Banks’ assets have depreciated in the last three years, with provisions for NPLs hitting N856.9 billion, due to the drop in crude oil prices. A large part of these bad loans is owed by bank directors and are in most cases unsecured.
Besides, the economic recession showed that the financial industry still harbours weaknesses in governance, as seen in insider non-performing loans, unreported losses, huge exit packages for directors, over-domineering executive management, contravention of regulatory/prudential guidelines and lending limits, poorly appraised credits and weakening of shareholders’ funds, among others.
Adeleke, who spoke at the weekend in Kano during a media workshop organised by NDIC for finance reporters, said the Corporate Governance Code for Bank Directors is signed by all bank directors at the point of their appointment, and has a section that empowers the banks’ boards to remove any director with insider non-performing loans. That section says: “If you are having non-performing loans, you will be removed. It is already being enforced except that the regulators are not being dramatic in publishing the names of affected directors,” Adeleke said.
Speaking on the theme: Curtailing the Growth of Non-Performing Loans in Banks: The Role of Regulators and Supervisors, he said that delay or non-payment of workers’ salaries by government and private companies is worsening the level of non-performing loans in the industry. He said the rate of non-performing loans is in excess of 20 per cent as against the five per cent regulatory threshold.
The NDIC director said when salaries are delayed, workers who have borrowed from banks, especially through consumer loans, always find it difficult to pay back. “If the economy is improving, and government can help to fulfill its responsibilities, including prompt payment of salaries, the level of non-performing loans in the industry will drop,” he said.

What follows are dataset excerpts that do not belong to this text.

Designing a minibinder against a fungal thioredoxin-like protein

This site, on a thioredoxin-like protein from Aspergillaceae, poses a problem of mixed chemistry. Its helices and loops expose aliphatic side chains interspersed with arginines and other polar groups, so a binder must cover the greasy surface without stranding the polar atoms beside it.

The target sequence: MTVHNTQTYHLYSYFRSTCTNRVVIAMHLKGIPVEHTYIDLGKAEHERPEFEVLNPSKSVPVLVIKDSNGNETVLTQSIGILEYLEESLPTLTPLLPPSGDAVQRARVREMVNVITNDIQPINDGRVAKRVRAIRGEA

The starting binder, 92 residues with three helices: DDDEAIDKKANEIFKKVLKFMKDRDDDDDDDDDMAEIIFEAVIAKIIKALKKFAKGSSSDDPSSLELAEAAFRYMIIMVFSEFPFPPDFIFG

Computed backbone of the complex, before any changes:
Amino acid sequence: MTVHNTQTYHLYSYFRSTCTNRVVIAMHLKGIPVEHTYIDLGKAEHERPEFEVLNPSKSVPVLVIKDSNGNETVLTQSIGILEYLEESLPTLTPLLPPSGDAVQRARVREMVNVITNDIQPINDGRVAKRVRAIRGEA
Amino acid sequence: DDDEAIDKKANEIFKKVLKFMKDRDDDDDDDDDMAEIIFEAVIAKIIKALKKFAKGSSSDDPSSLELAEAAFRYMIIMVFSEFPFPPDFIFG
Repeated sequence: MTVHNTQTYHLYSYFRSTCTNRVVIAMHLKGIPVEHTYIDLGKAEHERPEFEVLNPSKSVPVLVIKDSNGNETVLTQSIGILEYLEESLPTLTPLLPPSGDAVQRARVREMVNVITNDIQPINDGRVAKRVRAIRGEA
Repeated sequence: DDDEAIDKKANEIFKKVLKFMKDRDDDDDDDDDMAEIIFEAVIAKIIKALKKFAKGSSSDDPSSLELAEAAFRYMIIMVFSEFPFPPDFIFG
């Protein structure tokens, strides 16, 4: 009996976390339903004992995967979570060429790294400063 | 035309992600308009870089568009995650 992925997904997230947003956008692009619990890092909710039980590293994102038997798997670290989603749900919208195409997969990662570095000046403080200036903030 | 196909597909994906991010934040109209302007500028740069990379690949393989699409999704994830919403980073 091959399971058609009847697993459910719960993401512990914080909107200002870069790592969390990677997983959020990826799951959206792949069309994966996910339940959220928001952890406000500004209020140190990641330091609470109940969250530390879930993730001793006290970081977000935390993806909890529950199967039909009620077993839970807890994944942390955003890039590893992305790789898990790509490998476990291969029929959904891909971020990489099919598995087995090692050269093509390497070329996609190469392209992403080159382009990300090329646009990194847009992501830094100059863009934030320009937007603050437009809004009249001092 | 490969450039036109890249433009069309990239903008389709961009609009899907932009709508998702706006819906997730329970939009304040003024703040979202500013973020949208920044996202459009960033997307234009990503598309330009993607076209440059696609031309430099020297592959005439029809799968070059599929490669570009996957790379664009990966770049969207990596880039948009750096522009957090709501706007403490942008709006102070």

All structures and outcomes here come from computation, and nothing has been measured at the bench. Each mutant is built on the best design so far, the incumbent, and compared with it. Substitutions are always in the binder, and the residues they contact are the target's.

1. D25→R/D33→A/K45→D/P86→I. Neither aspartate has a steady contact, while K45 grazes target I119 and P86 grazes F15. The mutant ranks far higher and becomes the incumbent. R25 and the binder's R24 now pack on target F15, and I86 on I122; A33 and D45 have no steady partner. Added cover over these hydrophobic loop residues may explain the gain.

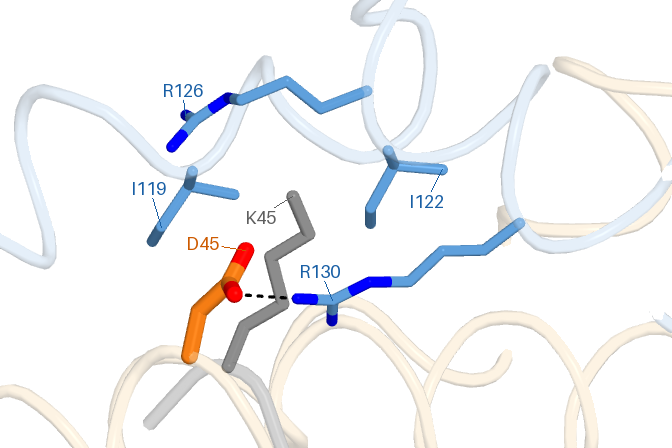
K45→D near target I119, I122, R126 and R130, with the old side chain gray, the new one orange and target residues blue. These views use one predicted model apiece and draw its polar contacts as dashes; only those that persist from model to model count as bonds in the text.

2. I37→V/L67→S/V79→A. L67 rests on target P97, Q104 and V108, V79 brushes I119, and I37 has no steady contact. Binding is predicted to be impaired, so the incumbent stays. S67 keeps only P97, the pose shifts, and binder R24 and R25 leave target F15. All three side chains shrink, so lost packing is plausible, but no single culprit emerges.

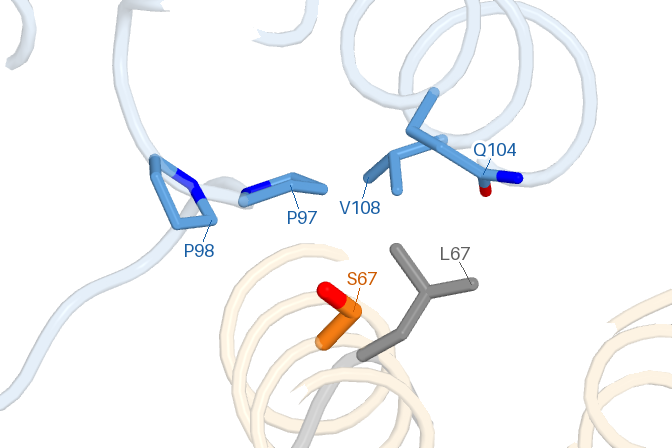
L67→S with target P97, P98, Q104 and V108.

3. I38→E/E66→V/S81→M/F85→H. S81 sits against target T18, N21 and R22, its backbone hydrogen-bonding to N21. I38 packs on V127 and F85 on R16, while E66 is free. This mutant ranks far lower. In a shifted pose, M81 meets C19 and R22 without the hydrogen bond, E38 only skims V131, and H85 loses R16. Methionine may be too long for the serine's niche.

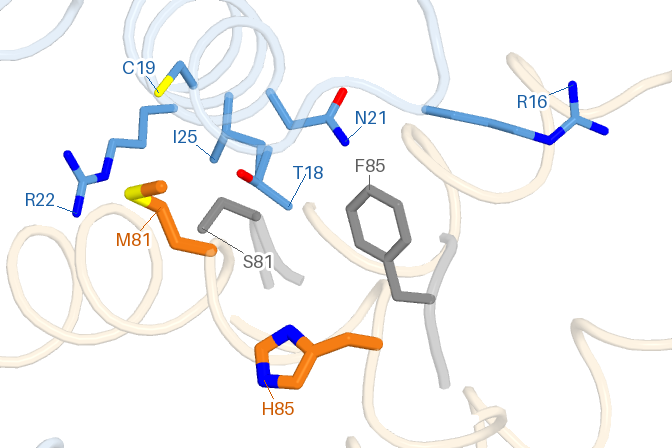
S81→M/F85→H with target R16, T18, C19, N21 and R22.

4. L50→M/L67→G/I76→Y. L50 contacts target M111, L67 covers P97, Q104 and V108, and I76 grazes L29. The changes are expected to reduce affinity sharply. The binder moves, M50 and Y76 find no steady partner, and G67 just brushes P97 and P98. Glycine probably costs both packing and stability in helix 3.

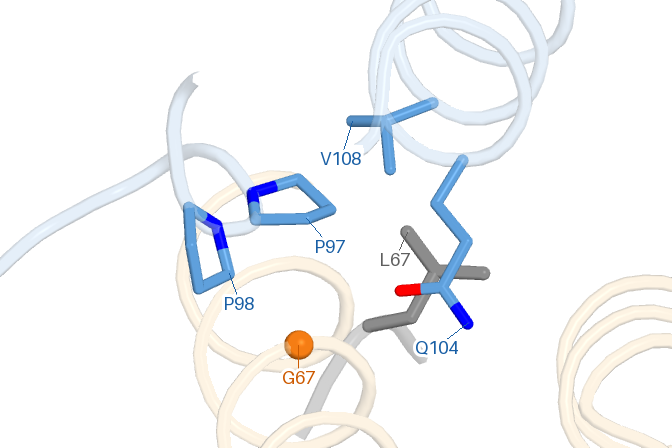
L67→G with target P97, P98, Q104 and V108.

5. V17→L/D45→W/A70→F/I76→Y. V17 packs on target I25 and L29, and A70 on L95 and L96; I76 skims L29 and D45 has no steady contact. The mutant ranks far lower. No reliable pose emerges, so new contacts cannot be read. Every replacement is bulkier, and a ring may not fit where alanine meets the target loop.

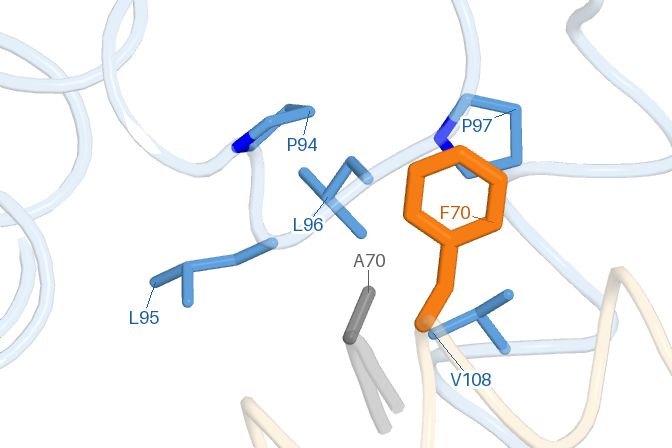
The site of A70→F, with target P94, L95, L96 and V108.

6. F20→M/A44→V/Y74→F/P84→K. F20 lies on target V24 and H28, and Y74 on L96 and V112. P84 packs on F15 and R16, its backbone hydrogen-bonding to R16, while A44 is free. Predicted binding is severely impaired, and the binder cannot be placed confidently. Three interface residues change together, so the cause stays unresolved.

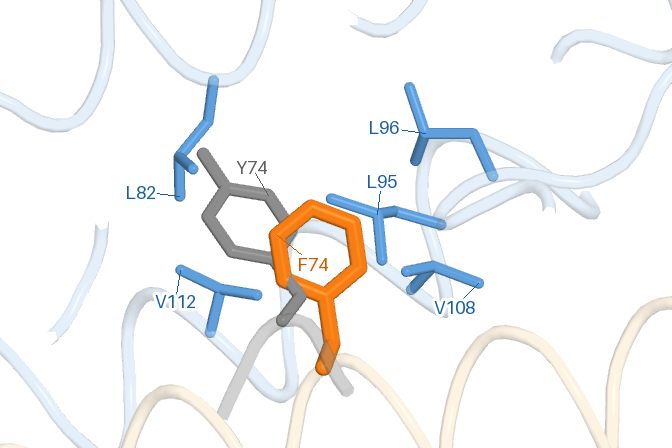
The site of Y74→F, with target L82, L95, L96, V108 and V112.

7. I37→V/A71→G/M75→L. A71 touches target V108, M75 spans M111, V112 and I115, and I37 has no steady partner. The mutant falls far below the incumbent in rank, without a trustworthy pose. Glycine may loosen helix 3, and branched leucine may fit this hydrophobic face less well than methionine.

“If people working in companies that are troubled borrowed from banks, it is important that the loans be provided for when their employers can no longer pay salaries,” he said.
He however, expressed confidence that the current rise in crude oil prices will impact positively on the banking industry and businesses and help reduce the rising cases of bad loans in the industry.
Adeleke said the establishment of the Asset Management Corporation of Nigeria II (AMCON II) to buy up non-performing loans as being suggested can only be private sector led. “If there is going to be AMCON II at all, it is going to be private sector-led,” he said.
He said the CBN Prudential Guidelines allows banks to review their credit portfolio continuously (at least once in a quarter) with a view to recognising any deterioration in credit quality. Such reviews, he added, should systematically and realistically classify banks’ credit exposures based on the perceived risks of default.
https://www.financialwatchngr.com/2017/11/27/cbn-sack-bank-directors-bad-loans/
Mynd44, Lalasticlala, Seun
How can that happen when the CBN Governor is part and parcel of that cabal that is short changing Nigerian economy.? Remember it took the VP Osibanjo putting Emefiele on the firing line before he acted on the spiralling exchange rate. I dont trust the CBN on anything. |
Re: CBN To Sack Bank Directors With Bad Loans by Kobicove(m): 9:26am On Nov 27, 2017 |
ChiefPiiko: Sack whoever gave Toke Makinwa boyfriend loan, its very funny and disappointing how Nigeria's richest men are bad debtors there won't let a poor man without collateral access 100k I concur! |
Re: CBN To Sack Bank Directors With Bad Loans by Kobicove(m): 9:30am On Nov 27, 2017 |
alignacademy:
Corporate governance is important
But have they considered the possible effect of a high turnover of board members?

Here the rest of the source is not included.